Figure 1. Insulin signaling acutely stimulates mTORC1 without effects on TSC complex stability or a block in Rheb-GAP activity.
(A) Schematic of the Akt-TSC complex-Rheb circuit through which insulin activates mTORC1.
(B) HeLa cells were serum starved then stimulated with a time course of insulin.
(C,D) HeLa cells were serum starved then stimulated with insulin (15 min) prior to lysis and immunoprecipitation with antibodies to TSC2, TSC1, and TBC1D7 (C) or phospho-TSC2-T1462 and phospho-TSC2-S939 (D).
(E) Lysates from cells treated as in (C) were fractionated using size-exclusion chromatography. Estimated molecular weights (kDa) for fractions were calculated from a standard curve (Figure S1E).

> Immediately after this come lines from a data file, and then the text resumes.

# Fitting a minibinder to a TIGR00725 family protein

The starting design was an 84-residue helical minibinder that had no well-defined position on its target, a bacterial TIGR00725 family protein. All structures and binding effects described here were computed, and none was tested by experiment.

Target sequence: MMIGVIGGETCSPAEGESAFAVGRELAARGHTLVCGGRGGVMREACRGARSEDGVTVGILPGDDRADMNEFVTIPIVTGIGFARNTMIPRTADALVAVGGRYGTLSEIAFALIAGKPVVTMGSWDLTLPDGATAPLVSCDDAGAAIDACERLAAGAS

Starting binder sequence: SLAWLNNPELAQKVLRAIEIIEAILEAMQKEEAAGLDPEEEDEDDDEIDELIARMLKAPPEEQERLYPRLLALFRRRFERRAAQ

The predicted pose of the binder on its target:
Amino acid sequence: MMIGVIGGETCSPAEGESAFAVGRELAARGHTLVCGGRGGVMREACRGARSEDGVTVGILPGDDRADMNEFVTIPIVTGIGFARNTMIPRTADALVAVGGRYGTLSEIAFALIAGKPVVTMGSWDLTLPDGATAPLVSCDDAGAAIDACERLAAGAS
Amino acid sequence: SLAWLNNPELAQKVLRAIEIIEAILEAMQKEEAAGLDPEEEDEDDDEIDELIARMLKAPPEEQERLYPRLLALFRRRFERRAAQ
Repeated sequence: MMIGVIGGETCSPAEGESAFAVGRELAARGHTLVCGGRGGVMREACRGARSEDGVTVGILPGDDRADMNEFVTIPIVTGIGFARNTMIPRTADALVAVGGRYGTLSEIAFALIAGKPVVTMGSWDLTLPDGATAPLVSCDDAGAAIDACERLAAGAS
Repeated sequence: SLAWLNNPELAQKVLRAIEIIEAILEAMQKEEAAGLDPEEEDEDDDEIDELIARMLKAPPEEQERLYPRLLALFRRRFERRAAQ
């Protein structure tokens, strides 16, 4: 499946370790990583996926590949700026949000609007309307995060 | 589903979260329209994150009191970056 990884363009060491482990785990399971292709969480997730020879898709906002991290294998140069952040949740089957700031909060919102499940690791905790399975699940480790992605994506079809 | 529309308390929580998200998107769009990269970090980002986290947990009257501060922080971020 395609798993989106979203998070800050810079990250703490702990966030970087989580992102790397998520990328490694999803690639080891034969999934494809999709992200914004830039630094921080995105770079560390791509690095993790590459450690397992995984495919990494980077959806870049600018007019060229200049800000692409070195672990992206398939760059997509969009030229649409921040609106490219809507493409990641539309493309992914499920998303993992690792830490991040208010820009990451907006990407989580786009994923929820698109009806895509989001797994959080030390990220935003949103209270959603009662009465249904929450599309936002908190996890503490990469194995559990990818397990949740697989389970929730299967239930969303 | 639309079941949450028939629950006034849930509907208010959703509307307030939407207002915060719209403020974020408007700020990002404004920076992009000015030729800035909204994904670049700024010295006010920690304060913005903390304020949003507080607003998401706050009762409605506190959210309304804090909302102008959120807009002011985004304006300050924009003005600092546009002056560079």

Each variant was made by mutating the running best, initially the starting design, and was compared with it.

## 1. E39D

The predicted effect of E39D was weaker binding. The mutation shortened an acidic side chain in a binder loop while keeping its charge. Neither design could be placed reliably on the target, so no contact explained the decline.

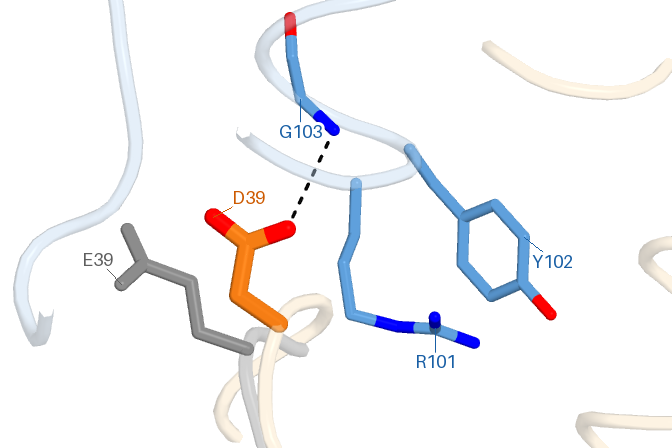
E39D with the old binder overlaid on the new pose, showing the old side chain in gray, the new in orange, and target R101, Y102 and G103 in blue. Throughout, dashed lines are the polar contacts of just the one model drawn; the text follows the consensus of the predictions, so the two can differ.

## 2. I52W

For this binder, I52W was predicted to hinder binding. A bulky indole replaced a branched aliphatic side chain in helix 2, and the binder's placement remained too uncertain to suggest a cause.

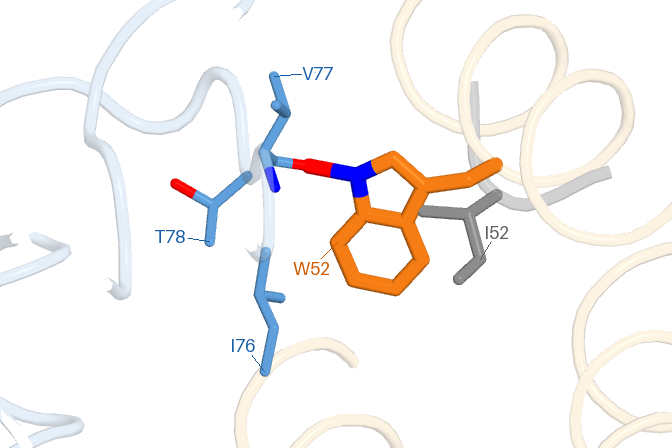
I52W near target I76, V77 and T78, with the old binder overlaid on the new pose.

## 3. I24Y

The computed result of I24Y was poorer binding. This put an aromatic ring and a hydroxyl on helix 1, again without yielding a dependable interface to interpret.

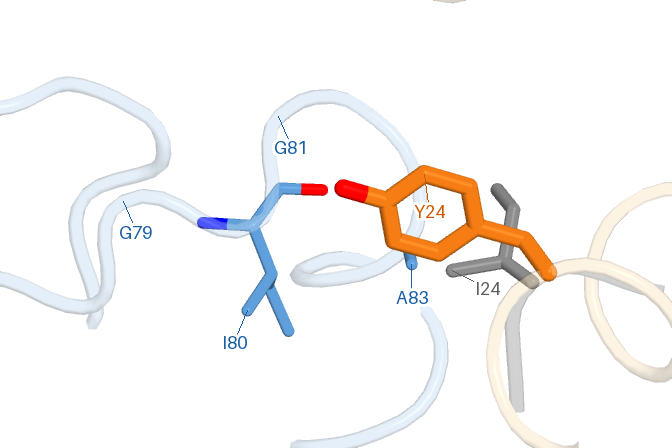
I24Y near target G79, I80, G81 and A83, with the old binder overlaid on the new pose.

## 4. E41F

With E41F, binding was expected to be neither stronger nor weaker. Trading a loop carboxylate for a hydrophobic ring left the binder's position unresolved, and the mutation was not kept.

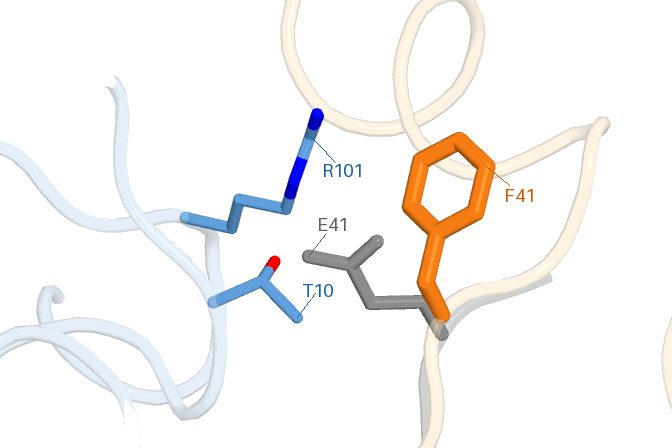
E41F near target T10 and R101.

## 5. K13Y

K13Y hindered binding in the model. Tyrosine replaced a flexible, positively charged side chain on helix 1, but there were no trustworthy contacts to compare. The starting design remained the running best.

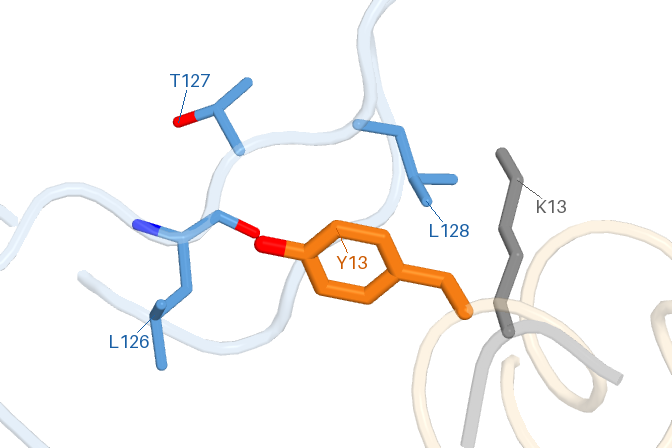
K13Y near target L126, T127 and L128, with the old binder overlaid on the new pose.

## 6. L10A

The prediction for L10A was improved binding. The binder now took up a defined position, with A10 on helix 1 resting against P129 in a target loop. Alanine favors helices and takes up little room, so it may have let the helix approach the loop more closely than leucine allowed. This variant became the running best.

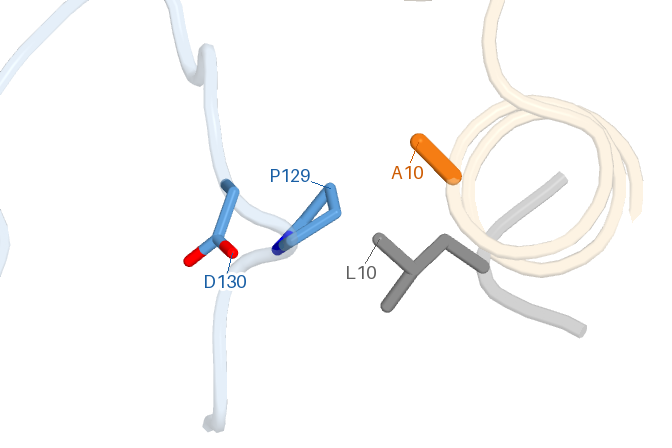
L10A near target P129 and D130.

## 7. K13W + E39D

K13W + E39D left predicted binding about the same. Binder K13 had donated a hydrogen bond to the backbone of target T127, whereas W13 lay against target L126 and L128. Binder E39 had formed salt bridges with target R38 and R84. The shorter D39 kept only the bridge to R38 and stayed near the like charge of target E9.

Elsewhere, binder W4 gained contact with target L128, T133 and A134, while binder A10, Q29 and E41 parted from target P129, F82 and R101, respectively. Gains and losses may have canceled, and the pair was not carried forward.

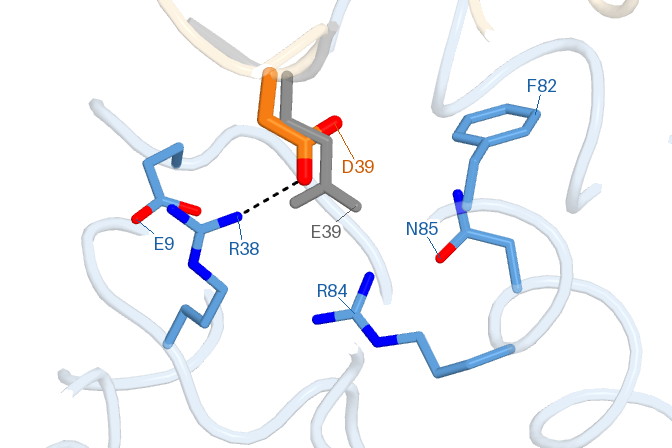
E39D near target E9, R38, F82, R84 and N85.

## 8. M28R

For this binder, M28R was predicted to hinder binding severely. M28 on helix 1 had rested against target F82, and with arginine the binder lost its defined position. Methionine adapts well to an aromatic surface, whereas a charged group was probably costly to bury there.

(F) Endogenous TSC complexes immunoprecipitated with a TSC1 antibody, or IgG control, from lysates of cells treated as in (C) were subjected to Rheb-GAP assays using recombinant GST or GST-Rheb preloaded with GTP[α-32P]. Rheb-bound GTP and GDP were separated by thin-layer chromatography (TLC). The percentage of conversion to GDP (GDP/GTP + GDP) are graphed as the mean of three independent experiments ±SEM. *p<0.02 compared to TSC1 immunoprecipate from unstimulated cells.